Era un niño muy tímido que no caía demasiado bien a los demás niños de primer curso. Cuando se aproximaba el día de San Valentín, a su madre le encantó que una tarde le pidiera que escribiese el nombre de todos los niños de su clase para hacerle un regalo a cada uno. Fue recordando los nombres lentamente en voz alta, mientras su madre tomaba nota en una hoja de papel. Al niño le preocupaba terriblemente que se le olvidara alguno.
Pertrechado con un cuaderno de tarjetas recortables de San Valentín, tijeras, lápices de colores y pegamento, se puso a trabajar concienzudamente, siguiendo la lista. Cada vez que terminaba una tarjeta, su madre escribía el nombre con letra de imprenta en un trozo de papel y observaba al niño mientras lo copiaba laboriosamente. La satisfacción del niño aumentaba en la misma medida que el montón de tarjetas.
Entonces la madre empezó a preocuparse, pensando si los demás niños también le regalarían tarjetas de San Valentín. Su hijo volvía a casa tan rápido todas las tardes para seguir con su tarea que parecía probable que los demás niños que jugaban en la calle se olvidaran de su existencia. ¡Qué espantoso sería que su hijo fuera a la fiesta con treinta y siete regalos como prueba de cariño y nadie se hubiera acordado de él! Pensó si había alguna forma de meter unas tarjetas entre las que estaba preparando para asegurarse de que al menos recibiera unas cuantas, pero el niño vigilaba su tesoro con tal celo y las contaba una y otra vez con tanto cuidado que no había ninguna forma de colarle ninguna. Adoptó el papel más normal de una madre, el de la paciente espera.

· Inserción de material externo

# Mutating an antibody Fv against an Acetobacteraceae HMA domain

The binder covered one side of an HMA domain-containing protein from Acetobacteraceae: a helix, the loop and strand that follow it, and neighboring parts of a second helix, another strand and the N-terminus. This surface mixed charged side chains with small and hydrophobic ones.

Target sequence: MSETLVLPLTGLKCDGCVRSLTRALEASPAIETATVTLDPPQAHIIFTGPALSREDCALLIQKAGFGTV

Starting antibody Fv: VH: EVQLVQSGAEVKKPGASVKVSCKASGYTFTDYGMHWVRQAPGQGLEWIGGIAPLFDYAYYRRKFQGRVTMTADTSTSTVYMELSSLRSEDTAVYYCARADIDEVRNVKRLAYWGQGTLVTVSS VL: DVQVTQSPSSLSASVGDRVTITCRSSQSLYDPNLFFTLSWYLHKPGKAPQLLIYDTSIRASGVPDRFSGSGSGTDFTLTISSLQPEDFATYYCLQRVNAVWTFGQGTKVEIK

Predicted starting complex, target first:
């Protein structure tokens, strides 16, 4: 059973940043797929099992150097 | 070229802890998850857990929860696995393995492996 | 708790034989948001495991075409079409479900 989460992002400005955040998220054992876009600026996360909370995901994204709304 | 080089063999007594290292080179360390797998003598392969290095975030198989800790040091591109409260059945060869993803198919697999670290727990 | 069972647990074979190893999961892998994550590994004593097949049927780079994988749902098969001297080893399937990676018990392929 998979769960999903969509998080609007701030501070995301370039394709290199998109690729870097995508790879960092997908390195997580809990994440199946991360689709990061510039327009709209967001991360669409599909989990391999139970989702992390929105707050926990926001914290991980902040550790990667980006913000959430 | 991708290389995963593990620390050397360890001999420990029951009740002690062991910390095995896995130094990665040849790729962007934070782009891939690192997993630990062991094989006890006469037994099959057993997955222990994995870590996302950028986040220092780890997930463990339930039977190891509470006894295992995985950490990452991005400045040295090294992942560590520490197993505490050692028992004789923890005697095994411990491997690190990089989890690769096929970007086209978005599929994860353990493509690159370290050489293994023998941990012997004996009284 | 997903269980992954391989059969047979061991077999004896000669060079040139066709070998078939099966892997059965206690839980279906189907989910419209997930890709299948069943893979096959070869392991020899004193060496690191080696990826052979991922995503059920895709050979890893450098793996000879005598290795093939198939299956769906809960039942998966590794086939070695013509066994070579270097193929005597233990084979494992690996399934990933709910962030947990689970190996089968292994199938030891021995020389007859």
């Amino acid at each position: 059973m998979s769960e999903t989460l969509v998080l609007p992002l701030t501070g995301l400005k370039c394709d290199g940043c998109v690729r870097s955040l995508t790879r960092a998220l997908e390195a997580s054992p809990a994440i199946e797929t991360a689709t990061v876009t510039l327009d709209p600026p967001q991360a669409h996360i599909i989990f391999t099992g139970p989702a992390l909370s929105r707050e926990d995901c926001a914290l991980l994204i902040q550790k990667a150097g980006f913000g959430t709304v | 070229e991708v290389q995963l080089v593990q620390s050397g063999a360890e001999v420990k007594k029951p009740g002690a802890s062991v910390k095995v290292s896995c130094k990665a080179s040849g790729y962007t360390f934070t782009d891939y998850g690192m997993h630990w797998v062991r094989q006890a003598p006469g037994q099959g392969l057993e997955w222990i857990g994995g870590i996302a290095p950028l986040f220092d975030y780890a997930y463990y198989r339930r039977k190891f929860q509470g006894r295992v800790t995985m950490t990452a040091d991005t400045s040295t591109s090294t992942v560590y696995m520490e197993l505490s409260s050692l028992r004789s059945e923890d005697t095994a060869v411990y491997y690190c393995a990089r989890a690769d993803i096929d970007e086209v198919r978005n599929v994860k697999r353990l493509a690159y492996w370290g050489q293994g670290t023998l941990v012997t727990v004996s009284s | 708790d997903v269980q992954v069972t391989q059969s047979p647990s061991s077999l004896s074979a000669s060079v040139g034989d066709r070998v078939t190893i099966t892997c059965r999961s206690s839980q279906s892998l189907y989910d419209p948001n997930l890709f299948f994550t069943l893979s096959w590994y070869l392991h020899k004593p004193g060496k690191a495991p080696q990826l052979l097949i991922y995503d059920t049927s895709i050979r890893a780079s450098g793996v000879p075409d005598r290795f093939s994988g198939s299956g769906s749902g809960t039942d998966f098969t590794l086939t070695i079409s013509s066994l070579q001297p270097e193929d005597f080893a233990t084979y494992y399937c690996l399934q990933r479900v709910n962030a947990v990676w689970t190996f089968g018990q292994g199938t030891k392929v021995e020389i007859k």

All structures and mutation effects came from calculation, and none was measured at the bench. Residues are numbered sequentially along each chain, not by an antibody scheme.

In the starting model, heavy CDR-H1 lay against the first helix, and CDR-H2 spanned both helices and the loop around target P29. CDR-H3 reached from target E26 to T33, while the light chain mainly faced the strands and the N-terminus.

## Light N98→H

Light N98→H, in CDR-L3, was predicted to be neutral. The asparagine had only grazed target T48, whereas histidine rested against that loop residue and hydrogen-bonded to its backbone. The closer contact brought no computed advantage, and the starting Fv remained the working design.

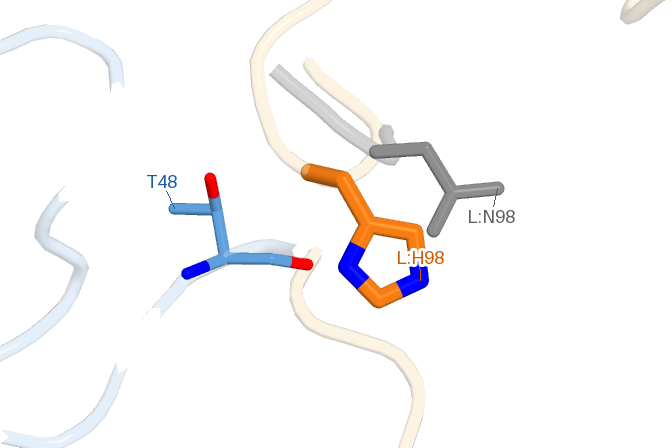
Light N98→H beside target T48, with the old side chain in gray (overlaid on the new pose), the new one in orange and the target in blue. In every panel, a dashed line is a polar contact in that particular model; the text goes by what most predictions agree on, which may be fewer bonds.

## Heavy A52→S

Por fin llegó el día de San Valentín, y observó a su hijo mientras caminaba pesadamente por la calle cubierta de nieve, con una caja de galletas en forma de corazón en una mano y una bolsa firmemente agarrada con la otra con los treinta y siete regalos que tan laboriosamente había preparado. "¡Dios mío, por favor, que le den al menos una tarjeta!" , rogó.
Pasó toda la mañana entretenida, haciendo cosas con las manos, pero su corazón estaba en el colegio. A las tres y media se sentó a hacer punto, en la silla que, como sin quererlo, le proporcionaba una visión completa de la calle.
Por fin apareció el niño, solo. A su madre se le cayó el alma a los pies. Subía por la calle, volviéndose de espaldas de vez en cuando para dar unos pasos protegiéndose del viento. La mujer forzó la vista para verle la cara. Desde lejos era una simple mancha rosada.
Hasta que el niño entró en el sendero no la vio, una solitaria tarjeta que aferraba con la pequeña manopla roja. Solo una. Con todo el trabajo que se había tomado. Y probablemente del maestro. La labor de punto se le quedó borrosa ante los ojos. ¡Ojalá pudiera interponerse entre su hijo y la vida! Dejó la labor y fue a recibirlo a la puerta.
-¡Qué colorado vienes! -dijo-. Venga, voy a quitarte la bufanda. ¿Estaban buenas las galletas?
El niño la miró con cara resplandeciente y de satisfacción.
-¿A que no sabes una cosa? -dijo-. ¡Que no me he olvidado de nadie! ¡Ni de uno solo!